Sea Butterfly
Clione limacina

1/60s at f22, ASA 25, Kodachrome 25, Nikonos II w 35mm lens and 1:1 extension tube, Oceanic 2000 flash and aluminum flash reflector


\"Clione limacina,\" Wikipedia, the free encyclopedia. Distribution of Clione limacina include mostly in cold waters, as the Arctic Ocean to North Carolina, Alaska, Canada, Northern Europe in Northern Atlantic and North Pacific.They aggregate sometimes in considerable numbers before the coasts of Northern Europe. They feed in a predator-prey relationship only on the sea butterflies of the genus Limacina: on Limacina helicina and on Limacina retroversa. The feeding process of Clione limacina is somewhat extraordinary. The buccal apparatus consists of three pairs of buccal cones.

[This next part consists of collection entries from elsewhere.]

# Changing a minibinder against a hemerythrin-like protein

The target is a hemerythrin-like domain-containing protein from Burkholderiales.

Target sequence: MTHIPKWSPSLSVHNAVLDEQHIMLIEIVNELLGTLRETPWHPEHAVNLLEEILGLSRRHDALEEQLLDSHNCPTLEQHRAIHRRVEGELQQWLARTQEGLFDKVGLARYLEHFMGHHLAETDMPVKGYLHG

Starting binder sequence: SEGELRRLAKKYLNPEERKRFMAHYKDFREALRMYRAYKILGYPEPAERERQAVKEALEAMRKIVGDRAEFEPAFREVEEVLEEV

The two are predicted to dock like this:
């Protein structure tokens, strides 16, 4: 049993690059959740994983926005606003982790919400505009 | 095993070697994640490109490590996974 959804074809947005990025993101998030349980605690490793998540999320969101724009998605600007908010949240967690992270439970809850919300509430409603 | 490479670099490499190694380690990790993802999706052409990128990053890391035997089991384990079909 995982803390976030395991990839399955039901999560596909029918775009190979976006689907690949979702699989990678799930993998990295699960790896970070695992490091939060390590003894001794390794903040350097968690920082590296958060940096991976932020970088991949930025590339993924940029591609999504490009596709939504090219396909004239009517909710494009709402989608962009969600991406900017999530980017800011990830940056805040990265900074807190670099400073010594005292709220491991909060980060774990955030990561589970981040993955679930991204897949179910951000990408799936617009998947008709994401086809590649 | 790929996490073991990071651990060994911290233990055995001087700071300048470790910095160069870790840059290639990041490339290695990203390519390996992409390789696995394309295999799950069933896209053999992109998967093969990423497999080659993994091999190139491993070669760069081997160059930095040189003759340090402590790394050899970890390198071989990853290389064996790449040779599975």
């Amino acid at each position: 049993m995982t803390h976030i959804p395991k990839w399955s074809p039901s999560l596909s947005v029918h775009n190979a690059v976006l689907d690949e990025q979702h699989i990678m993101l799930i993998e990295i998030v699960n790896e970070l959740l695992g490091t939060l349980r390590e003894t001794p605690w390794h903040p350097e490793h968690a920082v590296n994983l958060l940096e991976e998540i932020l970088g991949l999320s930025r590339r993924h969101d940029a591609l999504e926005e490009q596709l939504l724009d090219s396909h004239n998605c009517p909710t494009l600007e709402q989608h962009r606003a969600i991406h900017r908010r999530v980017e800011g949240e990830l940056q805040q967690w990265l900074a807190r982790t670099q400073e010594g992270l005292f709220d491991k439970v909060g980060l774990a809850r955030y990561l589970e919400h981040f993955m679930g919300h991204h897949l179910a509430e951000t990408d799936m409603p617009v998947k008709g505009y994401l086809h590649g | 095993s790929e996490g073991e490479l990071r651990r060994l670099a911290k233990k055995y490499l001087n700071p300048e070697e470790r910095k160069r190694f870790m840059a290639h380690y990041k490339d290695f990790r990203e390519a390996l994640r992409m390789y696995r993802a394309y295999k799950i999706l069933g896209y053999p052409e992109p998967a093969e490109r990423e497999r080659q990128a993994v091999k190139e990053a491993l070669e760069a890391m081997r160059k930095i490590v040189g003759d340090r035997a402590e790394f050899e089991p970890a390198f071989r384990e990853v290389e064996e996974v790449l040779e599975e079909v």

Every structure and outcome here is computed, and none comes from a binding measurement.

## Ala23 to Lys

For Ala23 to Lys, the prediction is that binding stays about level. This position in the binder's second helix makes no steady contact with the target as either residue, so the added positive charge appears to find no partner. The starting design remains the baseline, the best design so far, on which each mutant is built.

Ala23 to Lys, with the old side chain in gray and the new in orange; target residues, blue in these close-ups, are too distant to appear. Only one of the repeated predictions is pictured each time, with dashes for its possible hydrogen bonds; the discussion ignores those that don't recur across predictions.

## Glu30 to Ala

These tentacles grab the shell of Limacina helicina. When the prey is in the right position, with its shell opening facing the radula of Clione limacina, it then grasps the prey with its chitinous hooks, everted from hook sacs. Then it extracts the body completely out of its shell and swallows it whole.It can survive one year without food. Under such exceptional starvation in the laboratory the length of slugs have changed on average from 22.4 to 12 mm. Clione limacina is a prey of planktonic feeders, such as the baleen whales, which historically led to sailors naming it \"whale-food\".